Durant les nuits qui suivirent, ce fut tantôt à une étoile et tantôt à un autre d'être de garde. Par l'intermédiaire du boeuf et de l'âne, plusieurs bêtes demandèrent à connaître l'enfant Jésus. La Vierge n'hésita pas à faire entrer même les bêtes féroces. Les bêtes entrèrent une à une. On commença par les bêtes venimeuses. Les serpents évitèrent de regarder la Vierge. On accorda une heure entière aux atomes pour se présenter et faire le tour de la crèche. Les chiens ne purent s'empêcher de marquer leur étonnement car ils n'avaient pas été admis à demeure à l'étable comme le boeuf et l'âne. Le lion entra avec sa toison. On voyait que sa grande préoccupation consistait à prendre le moins de place possible dans l'étable. Il avança, paupières baissées, cachant ses admirables dents comme une maladie honteuse et avec tant de modestie qu'il appartenait à la race des lions qui devaient refuser un jour de dévorer Ste Blandine. Puis le tigre s'écrasa par terre jusqu'à devenir une véritable descente de lit. La girafe ne plus montrer que ses pattes dans l'embrasure de la porte. L'éléphant se contenta de s'agenouiller devant le seuil. Un mouton insista pour être tondu sur-le-champ mais on lui laissa sa toison, tout en le remerciant. La mère kangourou voulut donner à Jésus un de ses petits mais Joseph refusa. L'autruche profita d'un moment d'inattention pour pondre son oeuf dans un coin et s'en aller sans bruit. Joseph en fit une omelette. Les poissons déléguèrent air une mouette pour les remplacer. Les oiseaux s'en allaient laissant leurs chants, les pigeons leurs amours, les singes leur gaminerie, les chats leur regard, les tourterelles la douceur de leur gorge. Il y eut des miracles : la tortue se dépêcha, l'iguane modéra son allure, l'hippopotame fut gracieux dans ses génuflexions et les perroquets gardèrent le silence. Joseph fatigué d'avoir dirigé le défilé toute la journée sans prendre la moindre nourriture écrasa du pied une mauvaise araignée dans un moment de distraction. Certaines bêtes s'attardèrent dans l'étable et le boeuf dut éloigner la fouine, l'écureuil, le blaireau qui ne voulaient pas sortir.

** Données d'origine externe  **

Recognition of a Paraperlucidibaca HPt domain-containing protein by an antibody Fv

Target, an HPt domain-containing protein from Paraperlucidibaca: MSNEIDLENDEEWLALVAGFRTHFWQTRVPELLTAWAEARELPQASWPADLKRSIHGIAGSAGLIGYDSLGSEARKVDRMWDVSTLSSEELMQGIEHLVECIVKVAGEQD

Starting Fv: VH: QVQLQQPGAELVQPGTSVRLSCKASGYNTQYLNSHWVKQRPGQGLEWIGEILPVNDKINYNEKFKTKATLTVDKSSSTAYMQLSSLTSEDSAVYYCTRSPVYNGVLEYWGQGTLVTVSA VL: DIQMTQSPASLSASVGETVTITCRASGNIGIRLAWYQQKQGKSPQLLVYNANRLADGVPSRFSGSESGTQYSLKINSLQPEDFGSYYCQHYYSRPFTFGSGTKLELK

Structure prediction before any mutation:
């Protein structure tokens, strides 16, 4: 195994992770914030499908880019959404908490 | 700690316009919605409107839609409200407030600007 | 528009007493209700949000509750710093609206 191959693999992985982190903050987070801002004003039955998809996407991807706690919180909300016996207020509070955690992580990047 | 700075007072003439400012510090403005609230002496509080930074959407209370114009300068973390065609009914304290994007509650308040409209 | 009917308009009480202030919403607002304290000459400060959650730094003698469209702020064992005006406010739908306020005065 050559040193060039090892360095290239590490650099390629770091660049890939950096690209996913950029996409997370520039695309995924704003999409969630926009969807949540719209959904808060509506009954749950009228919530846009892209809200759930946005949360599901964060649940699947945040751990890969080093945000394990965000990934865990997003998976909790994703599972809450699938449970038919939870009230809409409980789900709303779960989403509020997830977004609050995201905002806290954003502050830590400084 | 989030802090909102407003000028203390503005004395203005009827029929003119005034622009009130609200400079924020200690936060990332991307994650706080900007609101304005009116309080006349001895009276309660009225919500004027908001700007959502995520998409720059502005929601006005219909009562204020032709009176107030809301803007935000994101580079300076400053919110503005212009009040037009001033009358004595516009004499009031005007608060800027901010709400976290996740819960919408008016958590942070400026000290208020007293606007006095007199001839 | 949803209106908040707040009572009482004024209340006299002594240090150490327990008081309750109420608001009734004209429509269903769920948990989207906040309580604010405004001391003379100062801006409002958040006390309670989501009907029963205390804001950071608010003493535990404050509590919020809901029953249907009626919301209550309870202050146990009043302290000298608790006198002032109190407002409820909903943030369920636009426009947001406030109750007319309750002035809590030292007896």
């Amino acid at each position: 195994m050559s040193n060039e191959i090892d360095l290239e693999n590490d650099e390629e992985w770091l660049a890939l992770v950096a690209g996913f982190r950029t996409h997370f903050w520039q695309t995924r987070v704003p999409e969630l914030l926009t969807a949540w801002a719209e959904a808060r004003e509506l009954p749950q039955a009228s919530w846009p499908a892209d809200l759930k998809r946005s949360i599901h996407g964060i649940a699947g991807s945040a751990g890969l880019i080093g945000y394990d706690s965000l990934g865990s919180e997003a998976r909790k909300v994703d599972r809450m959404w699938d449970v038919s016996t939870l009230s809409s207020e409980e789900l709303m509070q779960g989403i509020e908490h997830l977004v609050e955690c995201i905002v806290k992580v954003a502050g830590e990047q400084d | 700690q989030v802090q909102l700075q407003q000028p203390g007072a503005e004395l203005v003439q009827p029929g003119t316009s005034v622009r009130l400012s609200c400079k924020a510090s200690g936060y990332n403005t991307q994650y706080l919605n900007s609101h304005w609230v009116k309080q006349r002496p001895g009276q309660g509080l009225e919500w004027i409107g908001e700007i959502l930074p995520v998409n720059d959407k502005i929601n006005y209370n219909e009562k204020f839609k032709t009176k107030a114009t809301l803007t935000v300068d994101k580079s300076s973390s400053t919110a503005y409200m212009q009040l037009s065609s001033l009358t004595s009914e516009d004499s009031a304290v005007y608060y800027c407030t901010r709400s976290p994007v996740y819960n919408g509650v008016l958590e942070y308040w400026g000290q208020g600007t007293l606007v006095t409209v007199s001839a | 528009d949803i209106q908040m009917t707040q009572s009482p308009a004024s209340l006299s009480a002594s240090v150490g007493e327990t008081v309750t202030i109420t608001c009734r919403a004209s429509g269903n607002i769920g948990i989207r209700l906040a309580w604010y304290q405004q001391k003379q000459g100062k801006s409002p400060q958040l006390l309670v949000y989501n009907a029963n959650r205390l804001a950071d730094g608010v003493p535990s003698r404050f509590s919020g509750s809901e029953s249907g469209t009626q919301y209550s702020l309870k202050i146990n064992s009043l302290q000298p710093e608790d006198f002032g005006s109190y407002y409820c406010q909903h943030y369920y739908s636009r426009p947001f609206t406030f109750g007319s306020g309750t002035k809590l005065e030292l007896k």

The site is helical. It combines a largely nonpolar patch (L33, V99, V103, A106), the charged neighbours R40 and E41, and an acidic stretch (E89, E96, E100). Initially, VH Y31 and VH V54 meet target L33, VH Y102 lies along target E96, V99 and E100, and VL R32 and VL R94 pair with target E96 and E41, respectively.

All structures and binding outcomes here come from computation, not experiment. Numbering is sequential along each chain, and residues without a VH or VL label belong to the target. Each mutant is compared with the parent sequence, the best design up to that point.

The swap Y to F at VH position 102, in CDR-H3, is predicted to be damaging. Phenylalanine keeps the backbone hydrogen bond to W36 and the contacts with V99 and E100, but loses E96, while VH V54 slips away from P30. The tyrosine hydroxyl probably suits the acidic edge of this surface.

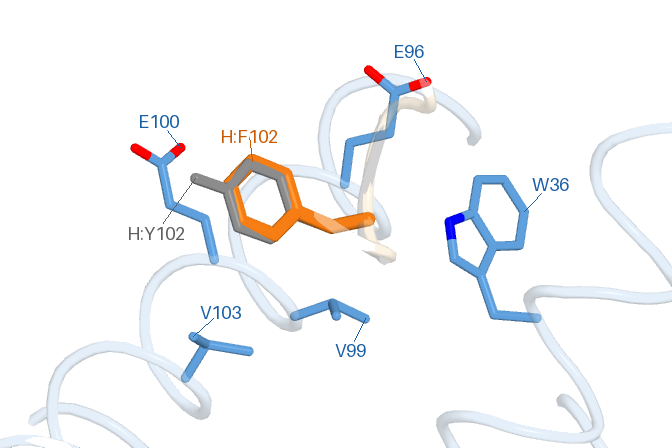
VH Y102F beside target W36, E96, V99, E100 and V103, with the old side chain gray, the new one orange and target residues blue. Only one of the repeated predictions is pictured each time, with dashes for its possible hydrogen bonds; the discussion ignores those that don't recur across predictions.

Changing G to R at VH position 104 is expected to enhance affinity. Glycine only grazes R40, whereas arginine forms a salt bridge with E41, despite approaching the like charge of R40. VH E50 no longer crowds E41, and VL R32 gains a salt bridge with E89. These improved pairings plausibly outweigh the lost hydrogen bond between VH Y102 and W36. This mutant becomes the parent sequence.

L'âne et le boeuf sortirent pour manger. Joseph avait remarqué que le boeuf avait maigri depuis quelques jours.

Une nuit, ce fut la constellation du Taureau d'être de garde au-dessus de la crèche. Le boeuf était fier de voir l'enfant si bien gardé. Joseph avait vu le Seigneur en songe. Il avait compris qu'il devait partir sans tarder car Hérode voulait s'en prendre à Jésus. Mais le boeuf était trop faible pour partir alors il demanda à la constellation du Taureau de le secourir. Alors que la vierge le recommanda à une voisine. Joseph promit de revenir tout de suite. Le boeuf comprit que c'était un pieux mensonge. Quand la voisine entra, un peu après l'aube, le boeuf avait cessé de ruminer.

L'inconnue de la Seine.

Une noyée de 19 ans avançait entre deux eaux. Un peu après le pont Alexandre, les pénibles représentants de la police fluviale la frappèrent à l'épaule mais comme la nuit venait, ils n'insistèrent pas. Elle ne voulait pas être repêchée et être exposée à la morgue. Elle avait dépassé Paris et voyageait la nuit. Elle était toujours à la merci de n'importe quoi. Elle voulait atteindre la mer. Les paupières closes, les pieds joints, les bras au gré de l'eau, l'avançait. Dans la traversée d'une ville, elle fut maintenue quelques instants par des remous contre l'arche d'un pont. C'est un remorqueur qui brouilla un peu le fleuve et la débloqua.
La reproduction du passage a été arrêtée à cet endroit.